Несколькими уверенными резами наметив форму будущей игрушки, Гарий заработал ножом и скоро позабыл обо всём.
— Ловко выходит, — одобрил дядька Шон, заглядывая ему через плечо. Гарий невольно вздрогнул. — Не думал мастером деревянных дел стать?
— Нет, — мальчишка покачал головой и хотел объяснить, что вообще-то собирается уехать на этих самых фургонах, скелеты которых стоят под навесами. Что за нужда учиться какой-нибудь работе, если не знаешь, пригодится ли она там, куда едешь? Вот если поиски окончатся благополучно, и мать согласится отправиться назад, в земли страшных Еретиков, тогда можно задумываться о ремесле… Пока Гарию было интересно всё, и он учился всему понемногу, благо среди друзей-приятелей было немало знатоков разных дел, которые лишь из-за недостатка возраста и опыта не были пока подмастерьями. А Кнопка так и вовсе ухитрилась…
С Кнопки мысли перескочили на её подругу, и тут-то Гарий вспомнил, что никуда не едет. А ведь в самом деле, теперь придётся выбирать себе ремесло, учиться, и не как-нибудь, а старательно и вдумчиво.
— Нет, не задумывался, — и он по-новому посмотрел на фургоны.
— Так вот, подумай, — посоветовал дядька Шон. — Чутьё к дереву у тебя есть…
Гарий благодарно кивнул и обещал подумать. Дядька начал было расписывать, какое у дереводела необходимое ремесло, вдруг крякнул и заткнулся. От него потянуло досадой и презрением, почти брезгливостью. Мясистые губы зашевелились, сплёвывая беззвучные ругательства.
Троллик удивлённо вскинул глаза.
Из травного дома медленно выковылял давешний берич. Он немного поправился, но выглядел всё ещё болезненно. Высокий, когда-то, должно быть, тяжёлый и мощный, но сейчас свободная одежда болталась на нём как на тренировочном болване. Лицо худое, вытянутое, заросшее жёстким чёрным волосом.
Берич опирался на корявую палку и жмурился от солнца. И, наверное, от чужих недобрых взглядов, устремлённых на него со всех сторон.
Кое-то, впрочем, смотрел удивлённо.
— Это ещё кто? — пробормотали за спиной. То ли не узнали, то ли не слышали это историю.

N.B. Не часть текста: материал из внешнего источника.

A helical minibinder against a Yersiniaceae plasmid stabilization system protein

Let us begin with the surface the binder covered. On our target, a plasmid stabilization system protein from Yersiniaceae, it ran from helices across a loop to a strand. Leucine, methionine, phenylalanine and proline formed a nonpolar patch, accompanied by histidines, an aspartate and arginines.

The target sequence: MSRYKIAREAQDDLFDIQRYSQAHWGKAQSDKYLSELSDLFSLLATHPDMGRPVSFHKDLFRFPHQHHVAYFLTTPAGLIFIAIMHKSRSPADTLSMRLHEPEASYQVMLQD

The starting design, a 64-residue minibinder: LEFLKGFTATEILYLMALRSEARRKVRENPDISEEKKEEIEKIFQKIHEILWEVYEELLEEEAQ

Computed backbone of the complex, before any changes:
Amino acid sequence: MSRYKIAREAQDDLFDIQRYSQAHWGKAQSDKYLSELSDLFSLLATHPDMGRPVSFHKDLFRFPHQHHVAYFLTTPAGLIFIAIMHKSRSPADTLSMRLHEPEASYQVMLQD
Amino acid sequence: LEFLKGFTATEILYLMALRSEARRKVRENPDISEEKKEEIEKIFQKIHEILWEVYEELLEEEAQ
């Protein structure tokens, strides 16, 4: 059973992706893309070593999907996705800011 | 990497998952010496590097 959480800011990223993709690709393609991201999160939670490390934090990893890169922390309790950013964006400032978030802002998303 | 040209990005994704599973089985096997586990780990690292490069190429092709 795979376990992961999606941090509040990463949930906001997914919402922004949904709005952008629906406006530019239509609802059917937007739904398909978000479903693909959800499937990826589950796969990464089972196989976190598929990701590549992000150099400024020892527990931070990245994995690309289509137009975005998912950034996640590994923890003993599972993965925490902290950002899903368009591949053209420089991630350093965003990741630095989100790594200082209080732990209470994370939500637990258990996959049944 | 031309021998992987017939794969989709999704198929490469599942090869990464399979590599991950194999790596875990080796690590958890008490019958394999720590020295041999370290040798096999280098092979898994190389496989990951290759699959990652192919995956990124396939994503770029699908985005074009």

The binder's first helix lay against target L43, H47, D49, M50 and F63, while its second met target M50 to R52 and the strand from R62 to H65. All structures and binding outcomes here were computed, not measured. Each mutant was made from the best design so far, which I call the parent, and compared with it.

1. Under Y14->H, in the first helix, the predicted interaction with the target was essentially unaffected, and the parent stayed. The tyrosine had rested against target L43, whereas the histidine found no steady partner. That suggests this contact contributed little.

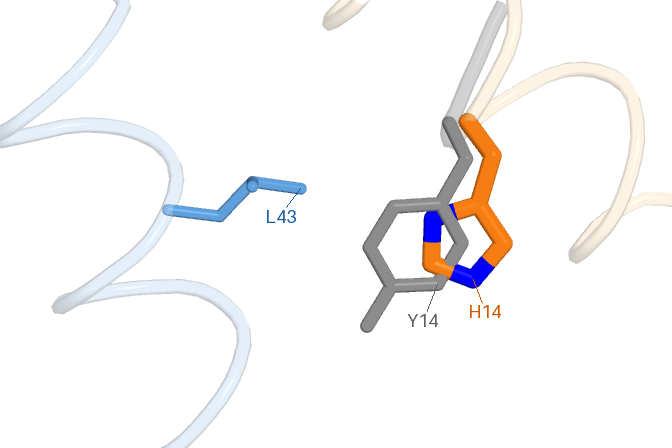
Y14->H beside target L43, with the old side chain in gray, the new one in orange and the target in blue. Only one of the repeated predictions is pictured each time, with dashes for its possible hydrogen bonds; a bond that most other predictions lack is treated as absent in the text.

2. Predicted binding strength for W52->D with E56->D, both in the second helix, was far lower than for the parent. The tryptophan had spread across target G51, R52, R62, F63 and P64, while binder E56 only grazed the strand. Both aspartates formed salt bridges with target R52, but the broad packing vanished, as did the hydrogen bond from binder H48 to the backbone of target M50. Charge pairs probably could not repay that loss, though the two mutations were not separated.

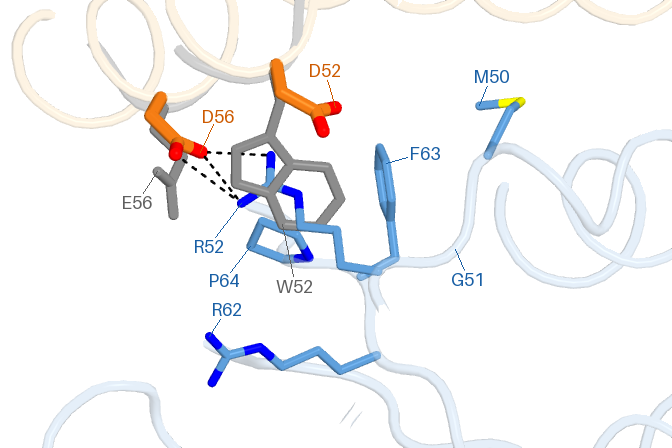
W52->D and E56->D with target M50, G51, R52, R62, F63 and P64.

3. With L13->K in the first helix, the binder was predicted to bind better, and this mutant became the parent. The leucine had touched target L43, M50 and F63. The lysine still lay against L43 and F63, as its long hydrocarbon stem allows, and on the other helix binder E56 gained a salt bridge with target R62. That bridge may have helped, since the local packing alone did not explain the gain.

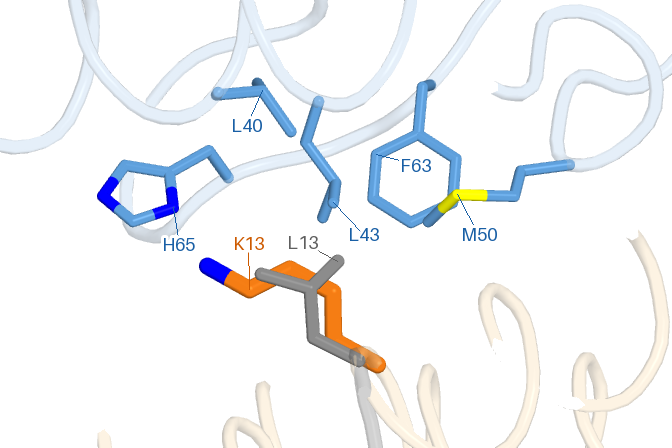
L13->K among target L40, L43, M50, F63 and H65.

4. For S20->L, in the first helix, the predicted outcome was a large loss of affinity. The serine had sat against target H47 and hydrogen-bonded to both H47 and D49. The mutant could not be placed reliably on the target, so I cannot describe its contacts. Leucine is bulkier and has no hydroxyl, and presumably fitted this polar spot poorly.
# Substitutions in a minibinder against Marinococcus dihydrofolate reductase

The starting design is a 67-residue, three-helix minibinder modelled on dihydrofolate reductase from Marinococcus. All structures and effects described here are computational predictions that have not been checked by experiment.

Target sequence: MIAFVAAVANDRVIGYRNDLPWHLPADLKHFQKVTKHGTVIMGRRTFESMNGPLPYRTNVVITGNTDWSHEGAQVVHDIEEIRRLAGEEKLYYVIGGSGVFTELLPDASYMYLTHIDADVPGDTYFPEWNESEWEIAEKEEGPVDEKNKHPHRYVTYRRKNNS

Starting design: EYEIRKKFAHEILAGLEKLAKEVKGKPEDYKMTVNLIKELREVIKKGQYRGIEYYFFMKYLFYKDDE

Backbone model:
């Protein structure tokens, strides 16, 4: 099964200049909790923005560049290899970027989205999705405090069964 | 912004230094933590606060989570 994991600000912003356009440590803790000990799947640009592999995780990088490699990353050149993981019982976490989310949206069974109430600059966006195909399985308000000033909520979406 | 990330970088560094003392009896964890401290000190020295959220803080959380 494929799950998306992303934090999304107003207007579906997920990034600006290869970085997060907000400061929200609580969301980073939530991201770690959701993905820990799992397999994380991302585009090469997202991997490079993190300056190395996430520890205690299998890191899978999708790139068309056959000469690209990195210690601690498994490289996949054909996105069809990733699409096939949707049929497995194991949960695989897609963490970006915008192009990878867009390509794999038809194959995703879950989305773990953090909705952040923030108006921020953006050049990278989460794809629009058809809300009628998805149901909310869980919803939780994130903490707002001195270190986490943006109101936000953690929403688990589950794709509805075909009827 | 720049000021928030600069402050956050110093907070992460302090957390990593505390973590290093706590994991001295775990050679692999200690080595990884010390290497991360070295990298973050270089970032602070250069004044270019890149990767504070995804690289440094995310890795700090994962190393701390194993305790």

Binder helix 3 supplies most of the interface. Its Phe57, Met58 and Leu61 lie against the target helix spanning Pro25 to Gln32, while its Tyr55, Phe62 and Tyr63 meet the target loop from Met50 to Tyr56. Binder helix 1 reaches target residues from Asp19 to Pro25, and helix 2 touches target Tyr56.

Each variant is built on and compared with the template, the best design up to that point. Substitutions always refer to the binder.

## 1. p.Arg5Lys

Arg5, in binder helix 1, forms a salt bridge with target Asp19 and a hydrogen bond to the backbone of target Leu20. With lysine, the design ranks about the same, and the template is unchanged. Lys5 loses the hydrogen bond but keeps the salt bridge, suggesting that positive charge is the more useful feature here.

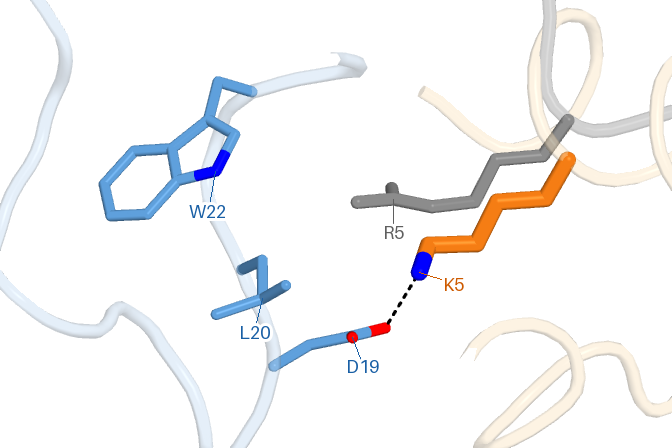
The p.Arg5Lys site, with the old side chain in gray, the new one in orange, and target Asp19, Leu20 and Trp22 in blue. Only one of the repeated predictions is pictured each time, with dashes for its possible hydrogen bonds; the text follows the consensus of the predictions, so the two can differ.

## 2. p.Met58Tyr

Дядька Шон повернулся к младшему сыну и что-то негромко сказал. Тот удивлённо уставился, вздрогнул от резкого окрика и метнулся прочь.
Вернулся очень быстро, сжимая в руках трость. Палка была сделала с любовью и тщанием — искусная резьба, оплётка из подрезанных и оставленных на дереве полосок коры, прозрачный лак, набалдашник и пятка из меди.
— Папа, — жалобно начал парень. Шон зыркнул, и сын неохотно сделал шаг к травному дому.